START Input data

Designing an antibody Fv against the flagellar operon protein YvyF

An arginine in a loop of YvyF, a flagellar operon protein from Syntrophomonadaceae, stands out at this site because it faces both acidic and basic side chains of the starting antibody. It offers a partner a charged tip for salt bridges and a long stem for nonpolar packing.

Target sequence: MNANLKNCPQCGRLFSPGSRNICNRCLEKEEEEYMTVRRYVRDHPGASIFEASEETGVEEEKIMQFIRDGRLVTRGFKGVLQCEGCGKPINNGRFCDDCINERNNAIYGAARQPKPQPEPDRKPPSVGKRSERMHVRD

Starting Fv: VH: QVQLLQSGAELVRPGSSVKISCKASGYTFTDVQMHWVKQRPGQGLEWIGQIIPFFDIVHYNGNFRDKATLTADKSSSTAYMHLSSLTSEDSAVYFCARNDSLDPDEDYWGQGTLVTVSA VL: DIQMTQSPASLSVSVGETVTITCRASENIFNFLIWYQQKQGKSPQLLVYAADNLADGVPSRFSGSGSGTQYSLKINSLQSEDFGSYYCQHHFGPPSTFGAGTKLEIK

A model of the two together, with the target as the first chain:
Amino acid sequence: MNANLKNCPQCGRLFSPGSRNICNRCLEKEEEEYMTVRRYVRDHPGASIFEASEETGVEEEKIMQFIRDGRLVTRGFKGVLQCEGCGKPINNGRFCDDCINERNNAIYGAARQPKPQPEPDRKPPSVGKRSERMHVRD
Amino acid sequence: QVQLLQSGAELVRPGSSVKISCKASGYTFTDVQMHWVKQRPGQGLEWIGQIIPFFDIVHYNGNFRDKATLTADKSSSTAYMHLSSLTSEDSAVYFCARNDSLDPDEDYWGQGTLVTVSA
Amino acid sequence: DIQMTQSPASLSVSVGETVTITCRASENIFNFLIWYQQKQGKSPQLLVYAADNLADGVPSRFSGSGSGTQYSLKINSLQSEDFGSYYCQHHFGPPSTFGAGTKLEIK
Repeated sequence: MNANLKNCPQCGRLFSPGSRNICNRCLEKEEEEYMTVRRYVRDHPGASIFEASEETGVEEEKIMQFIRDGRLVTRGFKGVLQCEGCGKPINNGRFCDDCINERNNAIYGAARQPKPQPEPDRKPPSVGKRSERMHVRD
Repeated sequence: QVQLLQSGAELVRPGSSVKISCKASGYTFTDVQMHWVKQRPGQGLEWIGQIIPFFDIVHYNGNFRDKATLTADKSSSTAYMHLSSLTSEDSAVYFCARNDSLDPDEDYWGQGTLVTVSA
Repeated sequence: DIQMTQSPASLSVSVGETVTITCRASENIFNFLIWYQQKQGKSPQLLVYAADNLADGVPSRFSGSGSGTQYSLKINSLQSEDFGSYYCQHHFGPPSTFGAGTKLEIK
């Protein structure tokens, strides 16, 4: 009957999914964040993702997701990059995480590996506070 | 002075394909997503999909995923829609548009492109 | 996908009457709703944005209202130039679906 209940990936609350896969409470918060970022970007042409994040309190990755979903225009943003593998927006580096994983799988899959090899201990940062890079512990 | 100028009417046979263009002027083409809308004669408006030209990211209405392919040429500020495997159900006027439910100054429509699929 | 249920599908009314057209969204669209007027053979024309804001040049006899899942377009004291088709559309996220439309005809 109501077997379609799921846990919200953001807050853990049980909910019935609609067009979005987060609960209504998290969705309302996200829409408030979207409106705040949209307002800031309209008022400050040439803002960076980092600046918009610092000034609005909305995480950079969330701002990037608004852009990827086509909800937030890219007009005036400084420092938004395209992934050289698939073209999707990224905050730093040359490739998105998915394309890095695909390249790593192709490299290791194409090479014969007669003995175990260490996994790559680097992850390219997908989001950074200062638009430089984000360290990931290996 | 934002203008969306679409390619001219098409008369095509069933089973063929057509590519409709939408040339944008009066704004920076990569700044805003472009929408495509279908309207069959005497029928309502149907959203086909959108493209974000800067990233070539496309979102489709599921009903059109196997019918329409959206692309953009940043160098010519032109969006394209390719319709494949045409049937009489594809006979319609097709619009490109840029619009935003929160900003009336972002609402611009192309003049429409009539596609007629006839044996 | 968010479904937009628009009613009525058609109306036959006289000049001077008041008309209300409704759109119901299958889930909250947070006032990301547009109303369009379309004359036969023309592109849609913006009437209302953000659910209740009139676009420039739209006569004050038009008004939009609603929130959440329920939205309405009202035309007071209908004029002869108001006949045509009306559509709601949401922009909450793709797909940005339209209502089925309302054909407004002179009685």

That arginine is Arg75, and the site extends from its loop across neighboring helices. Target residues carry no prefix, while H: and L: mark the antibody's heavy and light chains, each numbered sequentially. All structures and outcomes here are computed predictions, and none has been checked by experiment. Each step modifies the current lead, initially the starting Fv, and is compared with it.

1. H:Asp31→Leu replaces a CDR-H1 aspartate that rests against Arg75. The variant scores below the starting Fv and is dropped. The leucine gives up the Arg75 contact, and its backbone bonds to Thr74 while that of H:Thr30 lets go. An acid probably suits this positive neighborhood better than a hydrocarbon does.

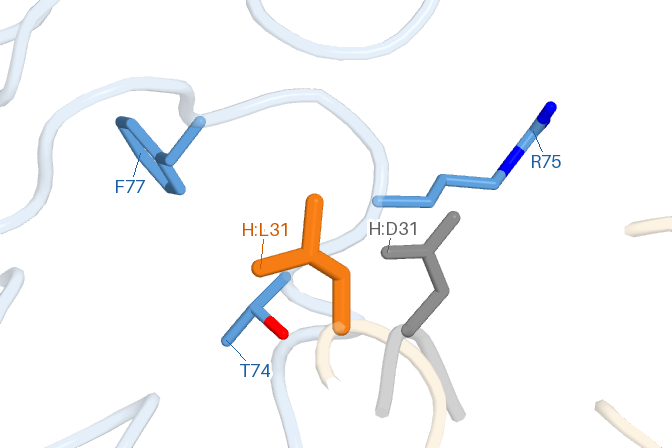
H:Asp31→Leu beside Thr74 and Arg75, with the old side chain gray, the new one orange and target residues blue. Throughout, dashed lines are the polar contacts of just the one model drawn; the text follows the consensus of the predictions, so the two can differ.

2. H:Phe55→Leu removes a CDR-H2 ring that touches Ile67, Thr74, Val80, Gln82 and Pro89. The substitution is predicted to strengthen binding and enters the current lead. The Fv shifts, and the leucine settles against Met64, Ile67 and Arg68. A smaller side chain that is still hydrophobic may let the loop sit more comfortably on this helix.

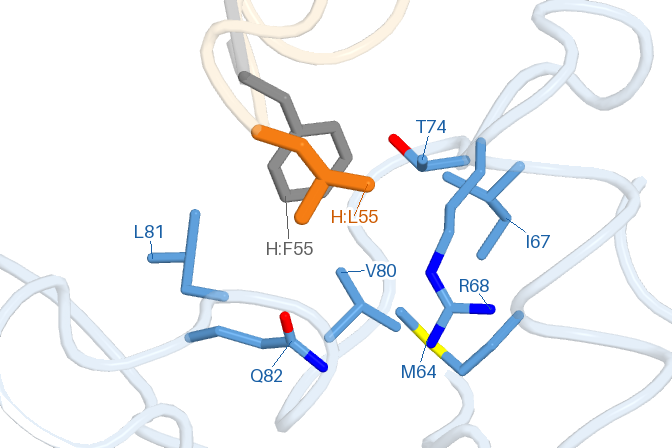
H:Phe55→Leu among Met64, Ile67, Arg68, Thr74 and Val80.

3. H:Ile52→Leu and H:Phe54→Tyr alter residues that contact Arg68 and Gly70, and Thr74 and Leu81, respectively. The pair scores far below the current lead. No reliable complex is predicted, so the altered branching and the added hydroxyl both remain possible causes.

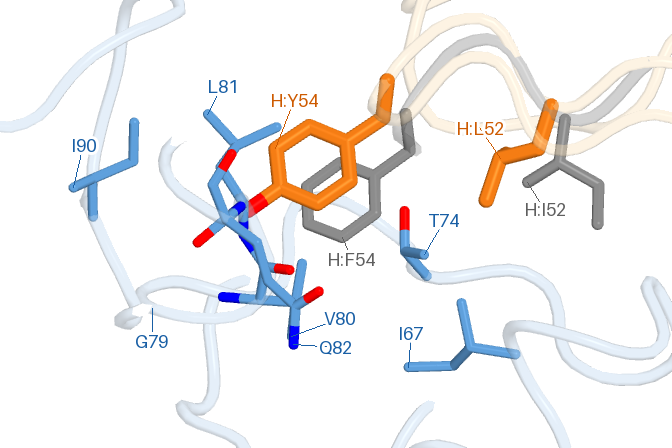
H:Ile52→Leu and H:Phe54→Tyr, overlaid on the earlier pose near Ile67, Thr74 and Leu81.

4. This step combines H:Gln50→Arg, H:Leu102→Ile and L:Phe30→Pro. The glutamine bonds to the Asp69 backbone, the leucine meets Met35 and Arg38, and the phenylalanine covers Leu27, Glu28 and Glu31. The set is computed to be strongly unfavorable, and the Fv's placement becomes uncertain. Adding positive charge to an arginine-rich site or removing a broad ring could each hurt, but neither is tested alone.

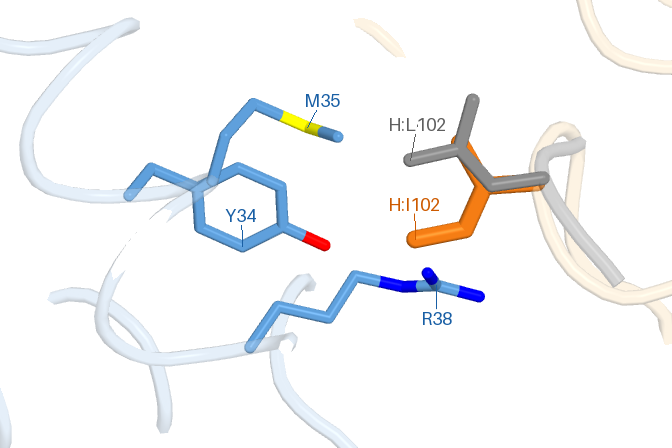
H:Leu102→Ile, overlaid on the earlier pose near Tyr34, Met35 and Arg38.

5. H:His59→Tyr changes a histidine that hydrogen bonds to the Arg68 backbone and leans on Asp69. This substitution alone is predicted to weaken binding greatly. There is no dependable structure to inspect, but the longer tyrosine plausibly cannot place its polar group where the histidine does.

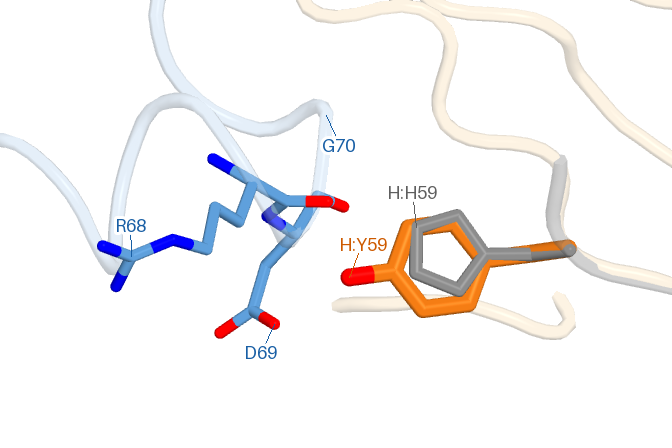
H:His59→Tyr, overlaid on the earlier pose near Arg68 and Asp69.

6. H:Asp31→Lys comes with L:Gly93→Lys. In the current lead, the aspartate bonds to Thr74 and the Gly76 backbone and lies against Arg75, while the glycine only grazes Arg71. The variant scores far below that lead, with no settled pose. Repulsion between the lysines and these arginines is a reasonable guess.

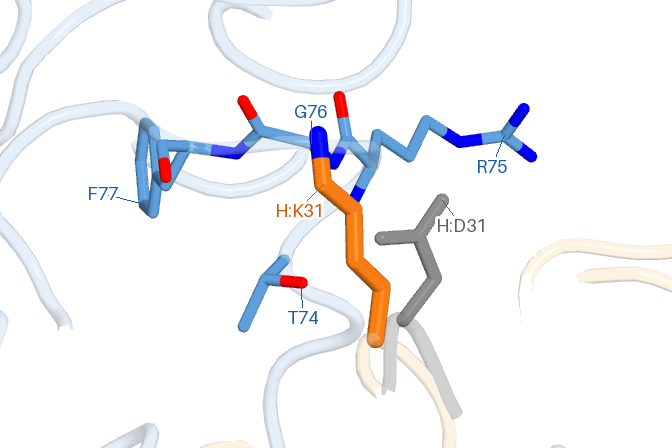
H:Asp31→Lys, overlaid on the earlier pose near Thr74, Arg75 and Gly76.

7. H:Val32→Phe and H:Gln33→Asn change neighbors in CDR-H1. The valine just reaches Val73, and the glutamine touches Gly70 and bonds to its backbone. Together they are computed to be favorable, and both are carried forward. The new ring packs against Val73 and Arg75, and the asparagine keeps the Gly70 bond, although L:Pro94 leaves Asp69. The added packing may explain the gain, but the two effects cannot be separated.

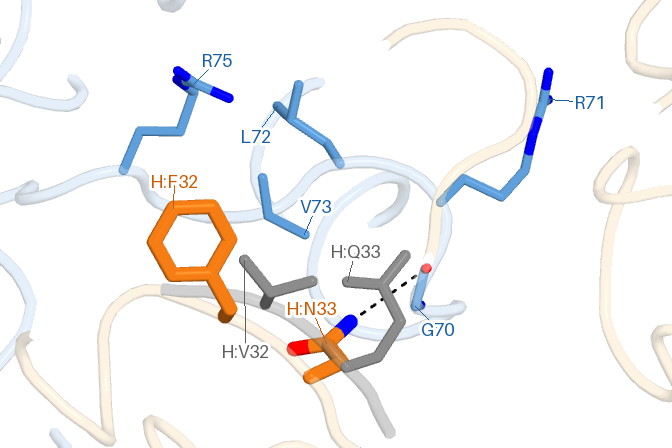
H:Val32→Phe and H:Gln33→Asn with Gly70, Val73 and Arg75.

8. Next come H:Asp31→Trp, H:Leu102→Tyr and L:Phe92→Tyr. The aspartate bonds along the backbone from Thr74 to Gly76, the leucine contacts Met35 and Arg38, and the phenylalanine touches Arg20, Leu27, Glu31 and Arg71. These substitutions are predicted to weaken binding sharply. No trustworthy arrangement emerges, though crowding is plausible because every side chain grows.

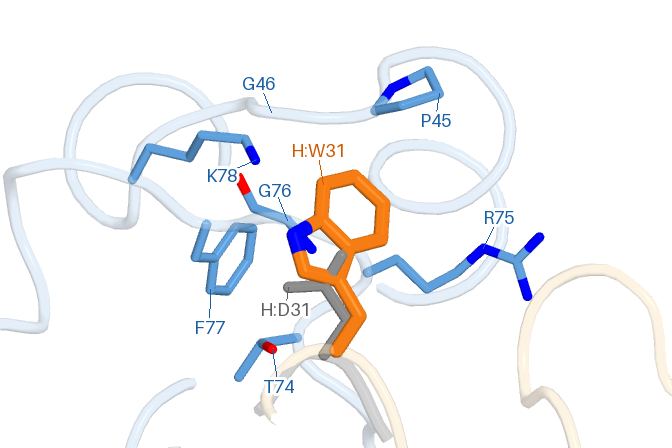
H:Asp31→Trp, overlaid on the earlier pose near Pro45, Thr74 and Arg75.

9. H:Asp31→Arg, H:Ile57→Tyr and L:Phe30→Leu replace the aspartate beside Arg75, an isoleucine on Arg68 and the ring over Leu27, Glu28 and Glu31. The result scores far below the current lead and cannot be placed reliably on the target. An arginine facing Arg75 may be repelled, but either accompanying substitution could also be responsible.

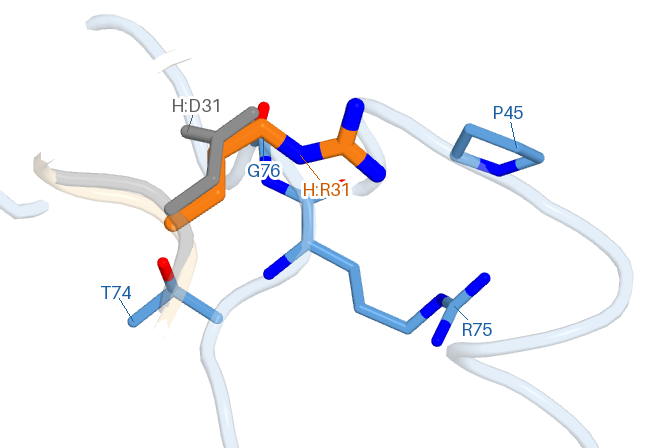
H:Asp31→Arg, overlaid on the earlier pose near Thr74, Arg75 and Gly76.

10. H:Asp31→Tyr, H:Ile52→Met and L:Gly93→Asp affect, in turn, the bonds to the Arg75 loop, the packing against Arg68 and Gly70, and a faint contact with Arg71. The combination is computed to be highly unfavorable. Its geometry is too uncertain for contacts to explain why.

END Input data

From the data above, return only the lines starting at the line that holds "7. H:Val32→Phe and" and ending at the line that holds "H:Asp31→Arg, overlaid on", word for word and without pictures.

> _Problem solution_
7. H:Val32→Phe and H:Gln33→Asn change neighbors in CDR-H1. The valine just reaches Val73, and the glutamine touches Gly70 and bonds to its backbone. Together they are computed to be favorable, and both are carried forward. The new ring packs against Val73 and Arg75, and the asparagine keeps the Gly70 bond, although L:Pro94 leaves Asp69. The added packing may explain the gain, but the two effects cannot be separated.

H:Val32→Phe and H:Gln33→Asn with Gly70, Val73 and Arg75.

8. Next come H:Asp31→Trp, H:Leu102→Tyr and L:Phe92→Tyr. The aspartate bonds along the backbone from Thr74 to Gly76, the leucine contacts Met35 and Arg38, and the phenylalanine touches Arg20, Leu27, Glu31 and Arg71. These substitutions are predicted to weaken binding sharply. No trustworthy arrangement emerges, though crowding is plausible because every side chain grows.

H:Asp31→Trp, overlaid on the earlier pose near Pro45, Thr74 and Arg75.

9. H:Asp31→Arg, H:Ile57→Tyr and L:Phe30→Leu replace the aspartate beside Arg75, an isoleucine on Arg68 and the ring over Leu27, Glu28 and Glu31. The result scores far below the current lead and cannot be placed reliably on the target. An arginine facing Arg75 may be repelled, but either accompanying substitution could also be responsible.

H:Asp31→Arg, overlaid on the earlier pose near Thr74, Arg75 and Gly76.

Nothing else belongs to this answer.